Autrement dit, de la même manière qu’actuellement, aucun enfant ne peut être déshérité de sa part sur la réserve héréditaire. L’idée serait d’imposer le même droit au niveau des petits-enfants : Aucun petit-enfant ne pourrait bénéficier d’une part de la réserve héréditaire, sans que les autres ne touchent une part identique. Ce droit égalitaire a pour vocation de préserver l'unité dans les familles. C’est la vocation de la quotité disponible de permettre d’exprimer une préférence dans un testament.
- Défiscaliser totalement, de tout frais de succession sur les transmissions faites à des petits-enfants, que ce soit au titre de la réserve héréditaire.
[1] France 2- Emission Les 4 Vérités par Gilles Bornstein – 15 octobre 2025 (à partir de 6’ 29”).

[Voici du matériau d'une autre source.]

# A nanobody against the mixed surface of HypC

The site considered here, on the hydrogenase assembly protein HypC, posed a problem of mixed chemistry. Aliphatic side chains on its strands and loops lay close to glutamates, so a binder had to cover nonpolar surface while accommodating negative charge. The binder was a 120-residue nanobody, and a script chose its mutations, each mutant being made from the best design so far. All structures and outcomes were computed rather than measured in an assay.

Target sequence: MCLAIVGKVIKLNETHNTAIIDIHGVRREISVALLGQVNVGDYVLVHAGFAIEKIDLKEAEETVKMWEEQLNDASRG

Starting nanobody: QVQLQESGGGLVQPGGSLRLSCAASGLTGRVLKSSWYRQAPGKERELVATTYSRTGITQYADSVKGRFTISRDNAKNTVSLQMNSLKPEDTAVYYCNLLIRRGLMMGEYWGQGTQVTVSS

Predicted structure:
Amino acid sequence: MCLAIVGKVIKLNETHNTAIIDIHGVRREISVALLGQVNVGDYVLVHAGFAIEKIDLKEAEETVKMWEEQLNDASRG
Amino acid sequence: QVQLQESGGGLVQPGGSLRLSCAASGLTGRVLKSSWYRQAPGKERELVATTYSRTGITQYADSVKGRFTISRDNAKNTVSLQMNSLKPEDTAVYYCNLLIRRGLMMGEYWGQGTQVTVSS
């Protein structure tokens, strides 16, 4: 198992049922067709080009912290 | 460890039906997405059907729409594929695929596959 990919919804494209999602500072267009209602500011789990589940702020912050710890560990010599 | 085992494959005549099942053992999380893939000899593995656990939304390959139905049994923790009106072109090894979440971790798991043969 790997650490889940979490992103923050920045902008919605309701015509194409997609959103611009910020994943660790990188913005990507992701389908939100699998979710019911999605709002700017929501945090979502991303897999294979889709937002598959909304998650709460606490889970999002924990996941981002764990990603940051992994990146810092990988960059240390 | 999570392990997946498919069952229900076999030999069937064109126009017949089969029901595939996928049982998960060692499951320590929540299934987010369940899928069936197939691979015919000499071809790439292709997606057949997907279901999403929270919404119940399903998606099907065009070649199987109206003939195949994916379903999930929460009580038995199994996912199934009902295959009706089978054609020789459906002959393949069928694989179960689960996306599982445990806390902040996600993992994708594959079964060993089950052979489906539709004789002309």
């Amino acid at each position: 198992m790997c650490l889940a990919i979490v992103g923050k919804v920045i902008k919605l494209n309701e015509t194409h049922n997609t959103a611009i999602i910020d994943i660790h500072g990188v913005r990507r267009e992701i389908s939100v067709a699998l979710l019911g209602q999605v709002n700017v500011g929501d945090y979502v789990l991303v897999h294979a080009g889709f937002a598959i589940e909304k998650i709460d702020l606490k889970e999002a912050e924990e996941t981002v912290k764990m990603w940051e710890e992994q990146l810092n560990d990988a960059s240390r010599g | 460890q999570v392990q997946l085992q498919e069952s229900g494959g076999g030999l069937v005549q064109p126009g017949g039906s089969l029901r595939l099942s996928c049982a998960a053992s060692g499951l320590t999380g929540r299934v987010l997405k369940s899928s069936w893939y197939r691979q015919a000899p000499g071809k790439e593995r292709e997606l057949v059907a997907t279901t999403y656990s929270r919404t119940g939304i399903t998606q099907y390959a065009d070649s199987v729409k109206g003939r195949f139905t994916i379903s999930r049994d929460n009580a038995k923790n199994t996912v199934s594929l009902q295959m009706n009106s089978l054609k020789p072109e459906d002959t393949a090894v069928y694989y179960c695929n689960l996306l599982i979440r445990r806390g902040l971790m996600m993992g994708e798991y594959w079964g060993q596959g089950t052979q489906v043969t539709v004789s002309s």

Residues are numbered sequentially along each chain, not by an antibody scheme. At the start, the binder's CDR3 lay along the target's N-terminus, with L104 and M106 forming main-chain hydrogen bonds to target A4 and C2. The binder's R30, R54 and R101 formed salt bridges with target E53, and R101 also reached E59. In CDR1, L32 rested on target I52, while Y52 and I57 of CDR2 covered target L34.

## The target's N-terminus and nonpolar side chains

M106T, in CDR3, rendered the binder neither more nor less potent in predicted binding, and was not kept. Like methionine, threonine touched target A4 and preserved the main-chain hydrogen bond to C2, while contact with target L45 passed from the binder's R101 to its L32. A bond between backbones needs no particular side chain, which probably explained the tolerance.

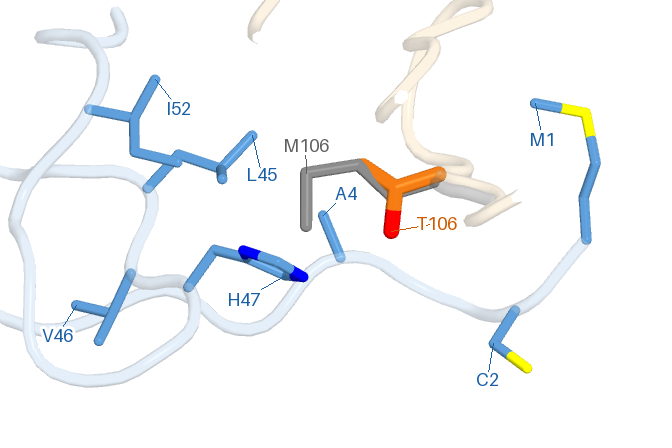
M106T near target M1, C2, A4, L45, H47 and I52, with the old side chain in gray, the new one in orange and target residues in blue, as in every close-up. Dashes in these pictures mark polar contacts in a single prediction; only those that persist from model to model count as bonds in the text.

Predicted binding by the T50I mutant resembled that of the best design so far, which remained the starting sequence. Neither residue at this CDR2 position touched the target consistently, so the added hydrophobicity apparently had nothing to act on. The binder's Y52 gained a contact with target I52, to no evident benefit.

[2] Jean-Paul II, Encycl. Centesimus annus, 31: AAS 83 (1991) 832.
[3] Concile Œcuménique Vatican II, Const. past. Gaudium et spes, 71
Et Jean XXIII, Encycl. Mater et magistra: AAS 53 (1961) 428-429.
[4] Cf. Jean-Paul II, Encycl. Centesimus annus, 6: AAS 83 (1991) 800-801.
[5] Léon XIII, Encycl. Rerum novarum: Acta Leonis XIII, 11 (1892) 102.
[6] Maxime Sbaihi est directeur stratégique du Club Landoy, un collectif dédié à la révolution démographique. Il était directeur des études France à l'Institut Montaigne de 2023 à 2024 et est aujourd'hui expert-associé sur les questions économiques et démographiques.
Maxime a débuté sa carrière en tant qu’économiste dans la banque Oddo BHF à Paris avant de rejoindre le siège de Bloomberg à Londres comme économiste zone euro. De 2014 et 2018, il y sera en charge de l’analyse conjoncturelle européenne et du suivi de la politique monétaire de la BCE. Il devient ensuite directeur général du think-tank Génération Libre, de 2018 à 2021, avant de rejoindre le cabinet de conseil international Brunswick en tant que directeur.
Maxime est également chroniqueur au quotidien L’Opinion et a publié, en 2022, "Le Grand Vieillissement" aux Editions de l’Observatoire, un essai sur les évolutions démographiques et l’équité intergénérationnelle.